> **ASSIGNMENT**
Take every line from the data that has the word "ribosomal" in it.

━━━ DATA PROVIDED ━━━

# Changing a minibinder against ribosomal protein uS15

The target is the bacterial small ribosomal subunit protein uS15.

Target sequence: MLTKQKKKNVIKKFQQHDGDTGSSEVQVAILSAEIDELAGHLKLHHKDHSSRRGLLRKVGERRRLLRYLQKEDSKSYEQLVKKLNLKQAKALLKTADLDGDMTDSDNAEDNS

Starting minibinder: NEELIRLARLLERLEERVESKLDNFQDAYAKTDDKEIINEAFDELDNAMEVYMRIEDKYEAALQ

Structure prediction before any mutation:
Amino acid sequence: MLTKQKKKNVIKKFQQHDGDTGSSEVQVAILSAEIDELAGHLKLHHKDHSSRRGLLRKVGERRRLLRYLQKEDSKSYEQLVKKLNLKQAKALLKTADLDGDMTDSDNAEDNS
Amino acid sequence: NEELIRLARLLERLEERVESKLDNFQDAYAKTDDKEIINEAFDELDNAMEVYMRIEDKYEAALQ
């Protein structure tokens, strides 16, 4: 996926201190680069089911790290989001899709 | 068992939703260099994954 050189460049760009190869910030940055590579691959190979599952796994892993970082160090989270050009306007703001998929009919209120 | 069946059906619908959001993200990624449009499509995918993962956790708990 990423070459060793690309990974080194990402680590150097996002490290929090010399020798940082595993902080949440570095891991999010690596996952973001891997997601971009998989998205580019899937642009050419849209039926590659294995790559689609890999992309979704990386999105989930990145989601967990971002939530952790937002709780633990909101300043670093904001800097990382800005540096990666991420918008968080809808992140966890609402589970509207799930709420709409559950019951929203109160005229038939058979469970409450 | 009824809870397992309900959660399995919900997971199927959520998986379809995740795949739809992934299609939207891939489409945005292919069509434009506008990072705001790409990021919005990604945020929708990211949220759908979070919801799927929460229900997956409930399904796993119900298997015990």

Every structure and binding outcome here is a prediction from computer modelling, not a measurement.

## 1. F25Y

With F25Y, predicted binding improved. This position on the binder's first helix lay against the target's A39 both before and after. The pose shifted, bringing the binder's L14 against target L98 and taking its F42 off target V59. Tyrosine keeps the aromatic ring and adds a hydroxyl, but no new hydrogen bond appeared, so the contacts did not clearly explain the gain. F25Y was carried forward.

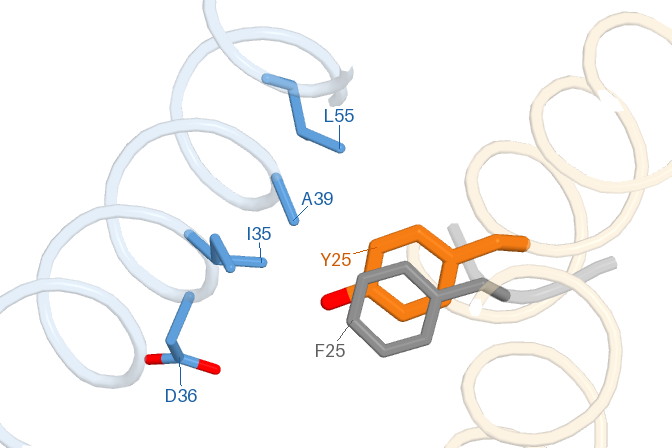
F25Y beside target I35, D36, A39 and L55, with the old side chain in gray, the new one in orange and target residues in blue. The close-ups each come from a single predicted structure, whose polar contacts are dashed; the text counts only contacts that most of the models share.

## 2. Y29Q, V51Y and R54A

━━━

> **TASK OUTPUT**
# Changing a minibinder against ribosomal protein uS15
The target is the bacterial small ribosomal subunit protein uS15.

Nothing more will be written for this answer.